Though perhaps no one but Gene Michael knew it at the time, Hall was something of a vanishing breed among those Yankees. Spared the dictates of the infinitely impatient George Steinbrenner, who was suspended for several key years during Michael’s reign, Michael was able to avoid the twin Steinbrennerian habits of jettisoning prospects and stockpiling fading veterans such as Mel Hall. And Michael’s well-guarded prospects ended up forming the foundation of one of the most dominant runs in baseball history, an (insufferable) era when the Beast hardly ever stopped roaring and devouring.

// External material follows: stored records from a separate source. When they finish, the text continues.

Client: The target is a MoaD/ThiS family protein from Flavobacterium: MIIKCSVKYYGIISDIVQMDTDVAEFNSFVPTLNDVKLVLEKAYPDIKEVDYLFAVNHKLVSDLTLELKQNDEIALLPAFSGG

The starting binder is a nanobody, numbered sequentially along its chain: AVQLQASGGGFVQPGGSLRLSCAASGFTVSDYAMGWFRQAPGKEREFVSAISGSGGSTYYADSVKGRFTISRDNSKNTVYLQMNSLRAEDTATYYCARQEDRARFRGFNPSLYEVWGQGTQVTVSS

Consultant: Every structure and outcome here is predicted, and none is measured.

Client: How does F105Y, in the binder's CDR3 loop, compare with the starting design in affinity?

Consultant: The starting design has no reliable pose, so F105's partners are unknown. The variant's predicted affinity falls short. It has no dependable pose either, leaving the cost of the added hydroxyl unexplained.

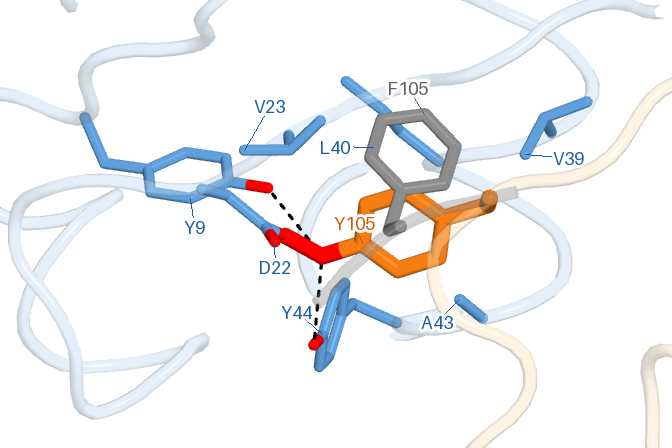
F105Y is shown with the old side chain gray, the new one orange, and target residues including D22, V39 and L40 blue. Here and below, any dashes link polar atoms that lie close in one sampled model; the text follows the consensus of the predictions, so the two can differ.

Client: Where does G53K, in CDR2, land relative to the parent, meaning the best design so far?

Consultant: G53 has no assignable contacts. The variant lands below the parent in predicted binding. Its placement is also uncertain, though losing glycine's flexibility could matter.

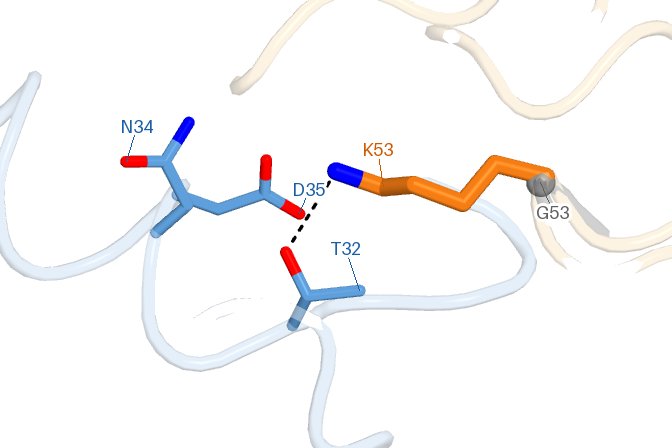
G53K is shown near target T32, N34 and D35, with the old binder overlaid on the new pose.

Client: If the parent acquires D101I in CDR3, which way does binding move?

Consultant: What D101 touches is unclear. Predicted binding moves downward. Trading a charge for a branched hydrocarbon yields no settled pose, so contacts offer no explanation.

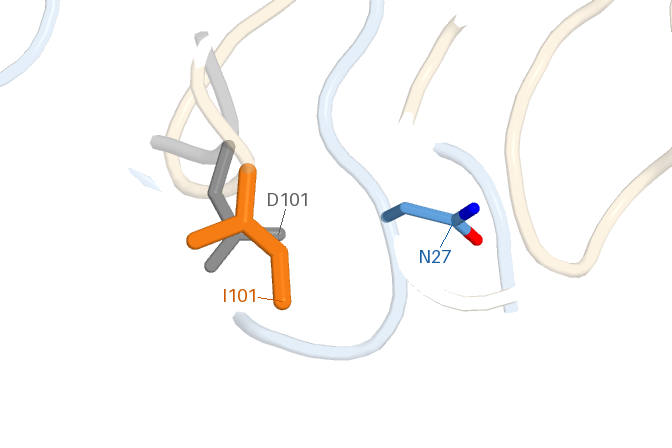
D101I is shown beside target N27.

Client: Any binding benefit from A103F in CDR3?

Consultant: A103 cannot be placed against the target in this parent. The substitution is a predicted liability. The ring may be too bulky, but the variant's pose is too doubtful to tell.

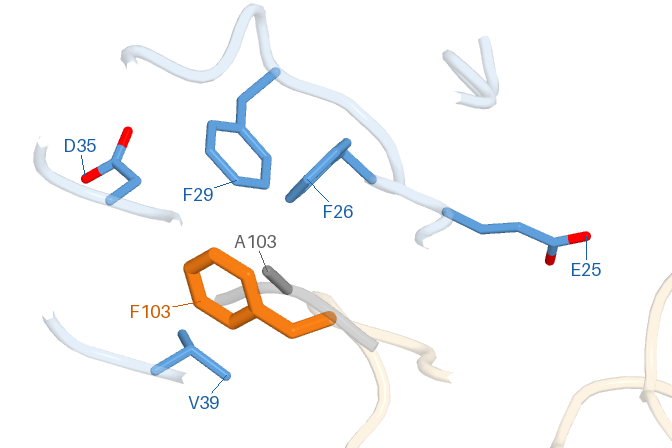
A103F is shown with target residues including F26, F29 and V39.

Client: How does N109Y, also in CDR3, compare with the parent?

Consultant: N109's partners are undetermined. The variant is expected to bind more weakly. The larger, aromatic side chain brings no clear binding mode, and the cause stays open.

In my mind the long roar started that Memorial Day in the early 1990s. After Hall finally touched home plate it took so long for my brother and me to get out of there that I’m not entirely sure I’m not still there, insane, dreaming all subsequent events. We took a wrong turn upon exiting the stadium and had to circle the whole giant palace of horrors through an endless circling thicket of the Beast before we got to a subway. Ashen-faced, our Red Sox caps stuffed in our pockets, my brother and I said nothing, just trudged. I remember seeing one young sunburned and well-lubricated Red Sox fan flailing against the Beast.
“Fuck Bucky Dent!” he kept shouting as he stumbled through the heckling throng. Veins stood out in his forehead and his voice cracked. “Bucky Dent sucks!”
You poor crazy bastard, I remember thinking, not without some admiration. It was like watching someone try to start a fistfight with an oncoming train.